US alcohol industry groups have warned members not to take part in retailer Kroger's new shelf management programme after guidance from the Tax and Trade Bureau (TTB).

The Distilled Spirits Council (DISCUS) and Wine Institute said the programme, which asks for payments to the wholesaler in charge of Kroger's alcohol shelf management plan, is "ill-advised" and could violate federal law. "We believe that participating in the Kroger programme... may put a supplier's basic permit to do business in the US at risk," DISCUS and the Wine Institute said on Friday.

Kroger last year said it was to implement a so-called "single source" system at its US stores that would put wholesaler Southern Wine & Spirits in charge of organising its alcohol shelf space. Kroger said the move would improve "shelf presentation and compliance" and asked clients to fund the costs of the programme.

In response to DISCUS and the Wine Institute questioning whether the Kroger programme is in line with federal rules on alcohol distribution, the TTB highlighted its "tied-house" rules, which cover suspected inducements from retailers to sell particular alcohol products. It said the TTB may suspend the permit of a supplier that pays a retailer or a third-party selected by a retailer.

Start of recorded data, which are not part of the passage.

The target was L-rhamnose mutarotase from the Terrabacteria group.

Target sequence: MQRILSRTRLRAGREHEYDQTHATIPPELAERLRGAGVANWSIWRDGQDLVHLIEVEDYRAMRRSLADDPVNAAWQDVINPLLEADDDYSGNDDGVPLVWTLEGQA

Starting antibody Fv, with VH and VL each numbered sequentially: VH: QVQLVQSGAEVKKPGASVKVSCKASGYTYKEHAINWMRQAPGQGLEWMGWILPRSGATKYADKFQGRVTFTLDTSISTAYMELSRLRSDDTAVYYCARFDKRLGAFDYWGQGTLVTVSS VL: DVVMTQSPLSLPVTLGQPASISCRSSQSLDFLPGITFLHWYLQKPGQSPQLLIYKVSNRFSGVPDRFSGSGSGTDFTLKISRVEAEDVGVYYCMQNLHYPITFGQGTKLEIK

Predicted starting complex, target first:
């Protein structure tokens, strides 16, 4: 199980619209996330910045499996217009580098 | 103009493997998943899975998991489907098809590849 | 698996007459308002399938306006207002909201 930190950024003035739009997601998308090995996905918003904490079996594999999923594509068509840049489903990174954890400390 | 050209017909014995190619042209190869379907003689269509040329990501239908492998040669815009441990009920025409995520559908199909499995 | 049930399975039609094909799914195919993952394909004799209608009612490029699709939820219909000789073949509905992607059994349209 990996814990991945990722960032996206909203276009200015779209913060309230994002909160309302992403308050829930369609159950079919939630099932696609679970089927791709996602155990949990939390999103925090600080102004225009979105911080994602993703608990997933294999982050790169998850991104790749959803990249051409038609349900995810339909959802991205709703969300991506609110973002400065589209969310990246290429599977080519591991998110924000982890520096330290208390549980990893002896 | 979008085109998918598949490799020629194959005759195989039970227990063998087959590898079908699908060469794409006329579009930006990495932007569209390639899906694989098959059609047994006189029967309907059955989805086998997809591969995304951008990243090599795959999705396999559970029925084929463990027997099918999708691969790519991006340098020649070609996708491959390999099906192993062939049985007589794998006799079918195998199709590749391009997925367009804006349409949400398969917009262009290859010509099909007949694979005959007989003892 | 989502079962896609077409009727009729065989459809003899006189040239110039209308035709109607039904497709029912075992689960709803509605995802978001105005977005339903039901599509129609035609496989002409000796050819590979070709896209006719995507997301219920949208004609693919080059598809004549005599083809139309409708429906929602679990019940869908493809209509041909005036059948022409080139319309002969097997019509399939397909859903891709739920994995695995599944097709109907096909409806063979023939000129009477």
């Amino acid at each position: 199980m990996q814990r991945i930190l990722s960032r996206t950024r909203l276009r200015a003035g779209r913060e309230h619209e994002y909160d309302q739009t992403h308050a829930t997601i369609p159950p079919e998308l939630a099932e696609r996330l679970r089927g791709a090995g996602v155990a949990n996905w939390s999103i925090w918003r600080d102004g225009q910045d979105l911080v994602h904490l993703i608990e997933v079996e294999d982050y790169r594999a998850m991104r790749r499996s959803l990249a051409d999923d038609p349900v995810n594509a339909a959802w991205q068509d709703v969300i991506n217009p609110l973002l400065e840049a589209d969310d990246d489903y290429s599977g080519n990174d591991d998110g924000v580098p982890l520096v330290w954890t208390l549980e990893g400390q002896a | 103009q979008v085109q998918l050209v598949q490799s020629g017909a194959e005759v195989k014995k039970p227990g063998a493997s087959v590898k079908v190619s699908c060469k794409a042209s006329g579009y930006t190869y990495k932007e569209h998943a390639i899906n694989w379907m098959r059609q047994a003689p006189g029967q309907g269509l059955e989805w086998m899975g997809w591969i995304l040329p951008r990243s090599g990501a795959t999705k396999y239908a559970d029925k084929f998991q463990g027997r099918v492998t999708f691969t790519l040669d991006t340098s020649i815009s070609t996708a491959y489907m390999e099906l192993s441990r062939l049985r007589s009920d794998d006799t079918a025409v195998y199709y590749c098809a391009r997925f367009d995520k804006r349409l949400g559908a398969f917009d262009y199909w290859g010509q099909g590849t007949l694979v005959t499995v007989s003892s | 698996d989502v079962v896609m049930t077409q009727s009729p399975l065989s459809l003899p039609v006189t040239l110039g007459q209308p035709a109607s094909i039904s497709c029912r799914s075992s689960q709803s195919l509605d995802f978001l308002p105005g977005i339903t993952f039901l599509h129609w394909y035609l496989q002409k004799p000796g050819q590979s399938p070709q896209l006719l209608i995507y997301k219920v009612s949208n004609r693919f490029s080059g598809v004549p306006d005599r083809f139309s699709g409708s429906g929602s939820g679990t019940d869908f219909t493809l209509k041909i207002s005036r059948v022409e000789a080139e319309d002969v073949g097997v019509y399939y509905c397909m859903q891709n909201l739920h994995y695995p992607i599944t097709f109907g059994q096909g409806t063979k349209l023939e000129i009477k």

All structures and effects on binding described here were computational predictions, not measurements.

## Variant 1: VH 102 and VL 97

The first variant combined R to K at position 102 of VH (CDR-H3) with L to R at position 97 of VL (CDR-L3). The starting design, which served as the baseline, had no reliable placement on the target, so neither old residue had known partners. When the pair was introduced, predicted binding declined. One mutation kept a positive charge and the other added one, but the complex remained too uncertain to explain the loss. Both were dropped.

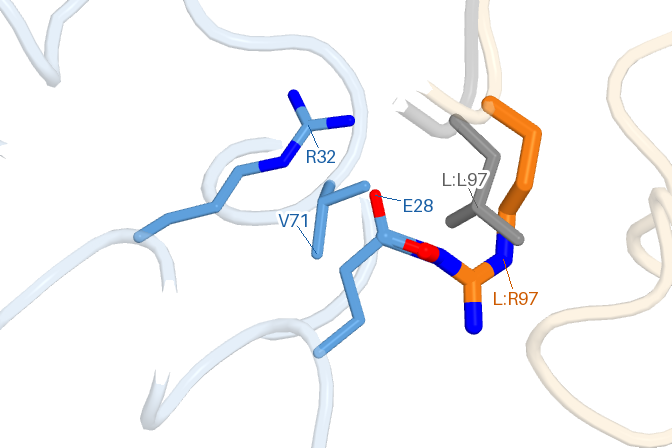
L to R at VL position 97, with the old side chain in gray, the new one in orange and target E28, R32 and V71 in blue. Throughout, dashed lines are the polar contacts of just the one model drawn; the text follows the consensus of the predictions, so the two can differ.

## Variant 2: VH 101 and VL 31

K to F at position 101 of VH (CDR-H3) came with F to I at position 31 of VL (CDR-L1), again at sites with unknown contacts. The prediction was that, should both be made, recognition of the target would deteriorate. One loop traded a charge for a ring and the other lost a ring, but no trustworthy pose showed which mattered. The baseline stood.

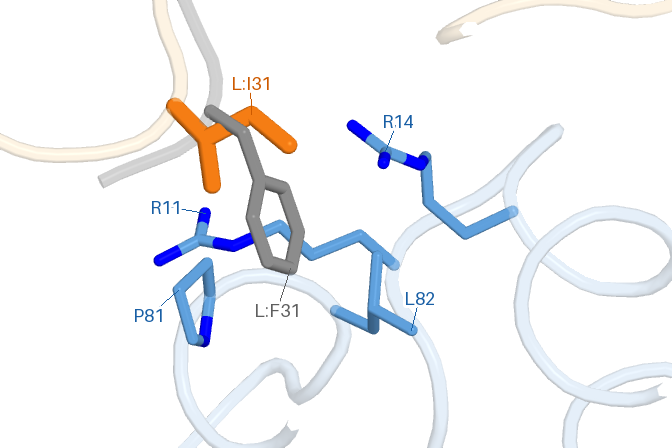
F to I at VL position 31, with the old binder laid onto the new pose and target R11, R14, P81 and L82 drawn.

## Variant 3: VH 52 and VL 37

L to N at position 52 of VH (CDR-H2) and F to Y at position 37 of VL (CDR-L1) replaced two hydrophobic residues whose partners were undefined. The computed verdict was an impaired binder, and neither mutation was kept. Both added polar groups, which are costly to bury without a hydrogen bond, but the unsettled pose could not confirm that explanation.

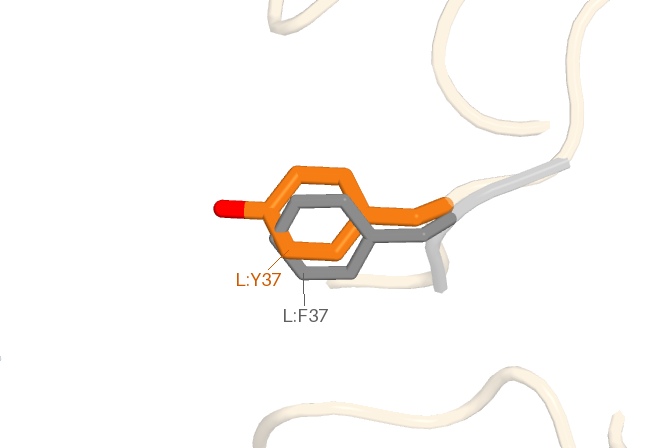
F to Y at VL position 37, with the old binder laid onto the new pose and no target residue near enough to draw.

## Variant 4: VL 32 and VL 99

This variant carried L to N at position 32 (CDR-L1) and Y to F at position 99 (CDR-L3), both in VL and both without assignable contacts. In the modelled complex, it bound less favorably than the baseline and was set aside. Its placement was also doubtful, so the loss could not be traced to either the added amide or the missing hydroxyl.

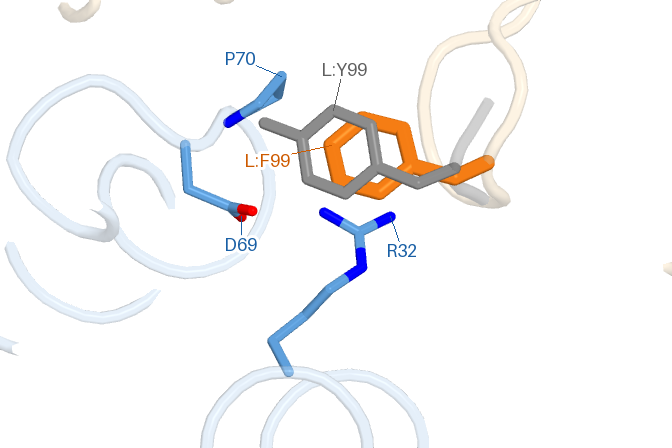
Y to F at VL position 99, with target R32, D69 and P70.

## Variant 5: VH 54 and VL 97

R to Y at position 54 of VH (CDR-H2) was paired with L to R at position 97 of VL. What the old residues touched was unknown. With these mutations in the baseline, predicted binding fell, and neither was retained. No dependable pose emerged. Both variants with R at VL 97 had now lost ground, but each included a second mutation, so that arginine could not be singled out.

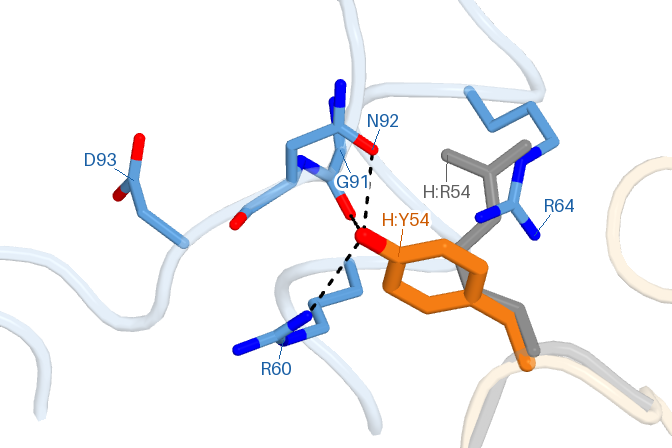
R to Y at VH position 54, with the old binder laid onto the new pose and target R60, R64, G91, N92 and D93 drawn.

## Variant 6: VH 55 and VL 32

DISCUS and the Wine Institute said the TTB's response, as well as a ruling in Ohio in December that the Kroger programme would violate the state's tied house law and rules, "strongly suggests that participating in the Kroger programme would put participating suppliers at risk of violating their federal permits required to conduct business".

The TTB did not mention Kroger in its response.

A report in the Wall Street Journal this month said that Kroger previously relied on "category captains" such as Anheuser-Busch and Diageo to oversee how wine, spirits and beer were organised in stores. Southern told the WSJ that the payments to it for the revised plan would be voluntary to cover the estimated US$12m in annual costs.